Only the number is wanted: how many lines of the data contain "complex"?

· · ·

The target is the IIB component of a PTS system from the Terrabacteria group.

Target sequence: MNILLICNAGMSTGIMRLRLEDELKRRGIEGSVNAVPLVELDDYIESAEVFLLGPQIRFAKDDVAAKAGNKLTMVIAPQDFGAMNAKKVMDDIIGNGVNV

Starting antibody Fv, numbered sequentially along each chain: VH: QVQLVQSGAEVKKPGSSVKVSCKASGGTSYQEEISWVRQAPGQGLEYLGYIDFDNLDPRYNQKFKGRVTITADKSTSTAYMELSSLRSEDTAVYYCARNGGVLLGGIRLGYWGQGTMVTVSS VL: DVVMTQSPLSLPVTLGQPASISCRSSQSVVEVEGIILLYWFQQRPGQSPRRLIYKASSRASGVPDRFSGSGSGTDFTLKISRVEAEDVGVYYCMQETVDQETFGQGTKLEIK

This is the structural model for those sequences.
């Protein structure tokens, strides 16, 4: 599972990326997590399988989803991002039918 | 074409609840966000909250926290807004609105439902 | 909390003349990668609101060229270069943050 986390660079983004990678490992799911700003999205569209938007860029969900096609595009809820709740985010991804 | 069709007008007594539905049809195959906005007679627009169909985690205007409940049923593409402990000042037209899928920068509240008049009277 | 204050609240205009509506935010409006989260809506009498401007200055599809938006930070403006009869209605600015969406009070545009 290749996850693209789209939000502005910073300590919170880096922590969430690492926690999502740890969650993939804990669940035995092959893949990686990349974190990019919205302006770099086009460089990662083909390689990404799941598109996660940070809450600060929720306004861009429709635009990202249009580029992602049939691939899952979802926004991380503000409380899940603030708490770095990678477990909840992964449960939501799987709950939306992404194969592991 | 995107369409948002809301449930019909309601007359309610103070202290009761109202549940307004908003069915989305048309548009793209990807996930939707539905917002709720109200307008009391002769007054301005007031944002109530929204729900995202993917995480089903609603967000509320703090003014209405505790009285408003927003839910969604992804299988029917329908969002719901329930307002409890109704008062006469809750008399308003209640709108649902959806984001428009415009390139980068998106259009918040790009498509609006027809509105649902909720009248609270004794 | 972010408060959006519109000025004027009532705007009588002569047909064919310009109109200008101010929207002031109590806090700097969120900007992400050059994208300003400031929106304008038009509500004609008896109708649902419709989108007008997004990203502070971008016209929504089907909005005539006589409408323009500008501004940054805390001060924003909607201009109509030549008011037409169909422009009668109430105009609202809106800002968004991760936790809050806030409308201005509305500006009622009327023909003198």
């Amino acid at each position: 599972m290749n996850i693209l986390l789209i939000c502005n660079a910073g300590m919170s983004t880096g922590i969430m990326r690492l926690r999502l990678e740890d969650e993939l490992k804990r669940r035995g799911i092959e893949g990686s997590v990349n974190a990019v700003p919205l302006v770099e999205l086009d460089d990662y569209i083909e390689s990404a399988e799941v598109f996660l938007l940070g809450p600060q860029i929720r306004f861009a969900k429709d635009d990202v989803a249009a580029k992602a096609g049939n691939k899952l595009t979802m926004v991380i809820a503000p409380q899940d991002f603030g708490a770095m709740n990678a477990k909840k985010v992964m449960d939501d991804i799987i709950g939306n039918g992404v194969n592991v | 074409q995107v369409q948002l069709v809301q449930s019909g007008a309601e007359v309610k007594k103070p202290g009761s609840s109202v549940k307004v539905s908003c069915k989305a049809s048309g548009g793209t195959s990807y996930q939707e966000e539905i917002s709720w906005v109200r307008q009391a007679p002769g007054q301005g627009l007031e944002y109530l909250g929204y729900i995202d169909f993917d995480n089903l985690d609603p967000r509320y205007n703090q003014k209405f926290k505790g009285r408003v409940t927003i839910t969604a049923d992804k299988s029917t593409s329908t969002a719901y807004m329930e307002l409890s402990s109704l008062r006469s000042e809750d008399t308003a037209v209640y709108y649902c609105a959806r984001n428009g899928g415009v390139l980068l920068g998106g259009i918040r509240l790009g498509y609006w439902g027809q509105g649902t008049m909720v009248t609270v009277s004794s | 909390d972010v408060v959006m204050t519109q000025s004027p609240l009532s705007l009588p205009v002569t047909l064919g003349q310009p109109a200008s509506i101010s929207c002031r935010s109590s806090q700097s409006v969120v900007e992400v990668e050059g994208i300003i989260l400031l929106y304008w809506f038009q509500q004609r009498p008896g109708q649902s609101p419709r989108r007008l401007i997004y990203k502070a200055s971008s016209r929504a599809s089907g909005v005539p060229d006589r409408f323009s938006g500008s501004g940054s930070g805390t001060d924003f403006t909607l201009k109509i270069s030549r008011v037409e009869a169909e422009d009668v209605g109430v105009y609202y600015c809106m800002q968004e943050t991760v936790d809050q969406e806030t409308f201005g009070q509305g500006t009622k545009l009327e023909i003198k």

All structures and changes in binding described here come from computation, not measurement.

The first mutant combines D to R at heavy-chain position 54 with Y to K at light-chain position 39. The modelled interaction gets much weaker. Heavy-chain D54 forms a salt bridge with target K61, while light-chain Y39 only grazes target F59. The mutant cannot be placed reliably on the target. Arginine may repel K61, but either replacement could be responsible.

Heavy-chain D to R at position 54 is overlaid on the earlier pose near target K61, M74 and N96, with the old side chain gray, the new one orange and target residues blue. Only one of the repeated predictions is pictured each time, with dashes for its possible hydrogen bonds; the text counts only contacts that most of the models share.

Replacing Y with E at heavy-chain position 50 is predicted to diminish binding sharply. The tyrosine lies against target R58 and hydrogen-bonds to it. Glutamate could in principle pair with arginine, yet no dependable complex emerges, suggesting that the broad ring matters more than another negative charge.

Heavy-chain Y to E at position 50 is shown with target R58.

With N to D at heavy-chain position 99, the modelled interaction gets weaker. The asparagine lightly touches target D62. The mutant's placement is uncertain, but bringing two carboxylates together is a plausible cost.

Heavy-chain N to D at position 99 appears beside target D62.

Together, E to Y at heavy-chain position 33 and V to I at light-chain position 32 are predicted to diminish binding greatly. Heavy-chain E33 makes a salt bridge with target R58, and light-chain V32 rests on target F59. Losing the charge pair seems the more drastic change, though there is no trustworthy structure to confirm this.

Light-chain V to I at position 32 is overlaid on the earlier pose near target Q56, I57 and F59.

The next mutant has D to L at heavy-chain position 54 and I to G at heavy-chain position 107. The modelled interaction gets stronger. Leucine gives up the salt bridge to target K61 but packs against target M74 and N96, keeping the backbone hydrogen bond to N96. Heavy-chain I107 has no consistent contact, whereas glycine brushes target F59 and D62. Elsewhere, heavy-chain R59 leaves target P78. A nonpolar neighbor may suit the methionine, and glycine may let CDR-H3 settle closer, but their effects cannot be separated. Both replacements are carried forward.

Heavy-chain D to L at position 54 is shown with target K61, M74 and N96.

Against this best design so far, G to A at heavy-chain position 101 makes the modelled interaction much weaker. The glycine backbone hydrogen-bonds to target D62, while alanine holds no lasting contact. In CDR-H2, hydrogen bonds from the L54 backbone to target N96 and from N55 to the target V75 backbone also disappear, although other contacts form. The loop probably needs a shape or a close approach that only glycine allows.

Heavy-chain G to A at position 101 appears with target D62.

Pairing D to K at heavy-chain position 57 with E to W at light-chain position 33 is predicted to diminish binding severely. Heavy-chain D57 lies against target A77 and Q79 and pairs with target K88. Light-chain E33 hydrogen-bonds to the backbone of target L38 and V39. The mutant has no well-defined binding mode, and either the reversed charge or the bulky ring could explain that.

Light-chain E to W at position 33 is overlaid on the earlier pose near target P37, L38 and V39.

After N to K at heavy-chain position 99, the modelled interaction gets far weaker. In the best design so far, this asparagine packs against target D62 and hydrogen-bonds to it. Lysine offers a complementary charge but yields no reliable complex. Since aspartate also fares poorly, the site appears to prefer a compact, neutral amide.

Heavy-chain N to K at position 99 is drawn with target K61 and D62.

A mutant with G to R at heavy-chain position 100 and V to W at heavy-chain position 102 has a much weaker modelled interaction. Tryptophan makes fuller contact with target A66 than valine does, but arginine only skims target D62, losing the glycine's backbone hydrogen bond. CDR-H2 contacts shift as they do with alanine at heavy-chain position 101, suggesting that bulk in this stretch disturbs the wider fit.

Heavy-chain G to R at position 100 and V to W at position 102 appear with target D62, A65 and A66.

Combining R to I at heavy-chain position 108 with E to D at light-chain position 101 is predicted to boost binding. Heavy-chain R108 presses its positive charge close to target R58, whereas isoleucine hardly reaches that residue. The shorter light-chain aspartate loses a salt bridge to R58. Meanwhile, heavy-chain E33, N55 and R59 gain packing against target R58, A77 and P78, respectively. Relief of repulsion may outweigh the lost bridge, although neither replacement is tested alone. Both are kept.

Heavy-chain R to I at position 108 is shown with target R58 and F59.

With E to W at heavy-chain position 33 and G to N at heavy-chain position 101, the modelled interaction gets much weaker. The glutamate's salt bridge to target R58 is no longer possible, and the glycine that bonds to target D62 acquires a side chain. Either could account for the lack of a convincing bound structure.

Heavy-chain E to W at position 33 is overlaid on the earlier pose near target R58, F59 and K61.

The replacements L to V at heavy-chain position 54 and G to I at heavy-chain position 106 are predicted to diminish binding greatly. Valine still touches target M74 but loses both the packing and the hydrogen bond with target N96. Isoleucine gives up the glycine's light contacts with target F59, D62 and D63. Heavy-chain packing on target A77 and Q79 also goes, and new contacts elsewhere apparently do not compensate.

· · ·

> [FINISHED TASK]
2